If you are referencing two works by a single author, both of which were published in the same year, you need to distinguish documents by adding lower case letters after the publication year. E.g.:


  • Simons argues that “spelling mistakes are very common amongst university students” (1980a:67). In another study, he claims that “university students are not the only ones who suffer from spelling problems” (1980b:34).


If you do NOT know the exact year of publication, use ‘ca.’ before an approximate date (if you know one). E.g.: (ca.1750). If you have no idea of the date, this should be clearly stated. E.g.: (no date).

References (Bibliography)
A Bibliography is an alphabetical list of the books and other references which you have used in your work, located at the end of your essay or dissertation. This list is also called References, Works Cited or Literature Cited, if it includes only works referred to in the text.

Note that what follows is only one suggested way of writing your Bibliography.

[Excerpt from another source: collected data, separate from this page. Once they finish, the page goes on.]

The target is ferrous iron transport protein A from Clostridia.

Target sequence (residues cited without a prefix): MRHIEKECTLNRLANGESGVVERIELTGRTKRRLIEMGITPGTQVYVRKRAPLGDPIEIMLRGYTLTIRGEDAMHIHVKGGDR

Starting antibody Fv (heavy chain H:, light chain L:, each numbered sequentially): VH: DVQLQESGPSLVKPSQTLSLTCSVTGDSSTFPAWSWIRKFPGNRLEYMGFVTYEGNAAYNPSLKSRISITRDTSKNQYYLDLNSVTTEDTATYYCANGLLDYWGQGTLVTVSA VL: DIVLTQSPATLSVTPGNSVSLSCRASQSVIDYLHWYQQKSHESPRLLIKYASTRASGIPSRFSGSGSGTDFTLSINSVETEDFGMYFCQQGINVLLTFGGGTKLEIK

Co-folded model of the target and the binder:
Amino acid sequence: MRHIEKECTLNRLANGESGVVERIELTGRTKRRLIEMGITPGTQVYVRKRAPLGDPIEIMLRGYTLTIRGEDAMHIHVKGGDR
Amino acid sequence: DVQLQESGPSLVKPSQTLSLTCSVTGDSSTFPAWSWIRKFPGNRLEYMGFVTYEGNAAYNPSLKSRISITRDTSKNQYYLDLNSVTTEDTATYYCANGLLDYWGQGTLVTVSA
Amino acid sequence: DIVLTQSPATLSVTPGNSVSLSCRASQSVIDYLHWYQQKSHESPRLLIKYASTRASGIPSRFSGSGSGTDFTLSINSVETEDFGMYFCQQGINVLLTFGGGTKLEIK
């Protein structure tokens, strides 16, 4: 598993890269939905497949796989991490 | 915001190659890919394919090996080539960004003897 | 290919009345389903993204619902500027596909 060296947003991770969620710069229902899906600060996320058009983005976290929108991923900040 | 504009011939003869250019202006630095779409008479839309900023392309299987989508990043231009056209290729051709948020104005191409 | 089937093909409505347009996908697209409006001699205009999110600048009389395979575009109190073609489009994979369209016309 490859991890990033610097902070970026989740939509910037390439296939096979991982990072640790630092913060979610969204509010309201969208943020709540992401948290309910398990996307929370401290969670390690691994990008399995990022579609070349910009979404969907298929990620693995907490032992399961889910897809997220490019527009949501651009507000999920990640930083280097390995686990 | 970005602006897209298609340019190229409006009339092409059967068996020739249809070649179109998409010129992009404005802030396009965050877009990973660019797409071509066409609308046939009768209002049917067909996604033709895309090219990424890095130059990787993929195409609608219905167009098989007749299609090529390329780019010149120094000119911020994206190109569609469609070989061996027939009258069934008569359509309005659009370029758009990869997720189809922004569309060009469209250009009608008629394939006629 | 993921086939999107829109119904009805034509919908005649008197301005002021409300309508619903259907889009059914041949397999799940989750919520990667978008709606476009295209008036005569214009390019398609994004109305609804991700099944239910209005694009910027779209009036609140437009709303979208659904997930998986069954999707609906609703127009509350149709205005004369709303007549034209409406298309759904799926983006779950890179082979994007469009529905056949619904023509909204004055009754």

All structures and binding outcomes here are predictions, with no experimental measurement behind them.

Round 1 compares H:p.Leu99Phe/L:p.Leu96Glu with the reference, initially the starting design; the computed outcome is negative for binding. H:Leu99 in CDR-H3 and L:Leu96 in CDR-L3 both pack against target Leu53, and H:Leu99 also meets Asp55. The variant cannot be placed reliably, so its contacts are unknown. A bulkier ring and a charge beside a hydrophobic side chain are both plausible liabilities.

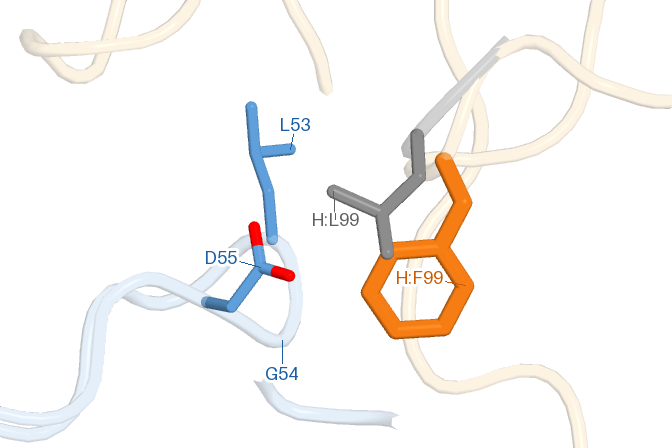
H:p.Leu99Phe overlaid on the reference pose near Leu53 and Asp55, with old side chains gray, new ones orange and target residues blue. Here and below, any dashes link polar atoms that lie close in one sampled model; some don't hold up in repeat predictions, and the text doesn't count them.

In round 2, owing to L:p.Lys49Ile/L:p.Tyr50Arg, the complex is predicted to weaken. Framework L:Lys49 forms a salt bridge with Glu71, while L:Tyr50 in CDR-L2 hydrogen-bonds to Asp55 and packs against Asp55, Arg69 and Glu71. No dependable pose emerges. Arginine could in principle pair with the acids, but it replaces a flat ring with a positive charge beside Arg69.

Reference to a single-authored book

You need to include the following information: author’s surname, author’s first name (or initials, if first name is not known), year of publication, book title in italics, place of publication, and publisher. E.g.:


Bohlman, Philip V. 1988. The study of folk music in the modern world. Bloomington: Indiana University Press.

  • Single-authored books that appeared in more than one edition (see above):

Ong, Walter J. 1995 [1982]. Orality and literacy. The technologizing of the world. London and New York: Routledge.



  • Single-authored books in translation:


Yamada, Taichi. 2008. I haven’t dreamed of flying for a while. Translated from Japanese by David James Karashima. London: Faber.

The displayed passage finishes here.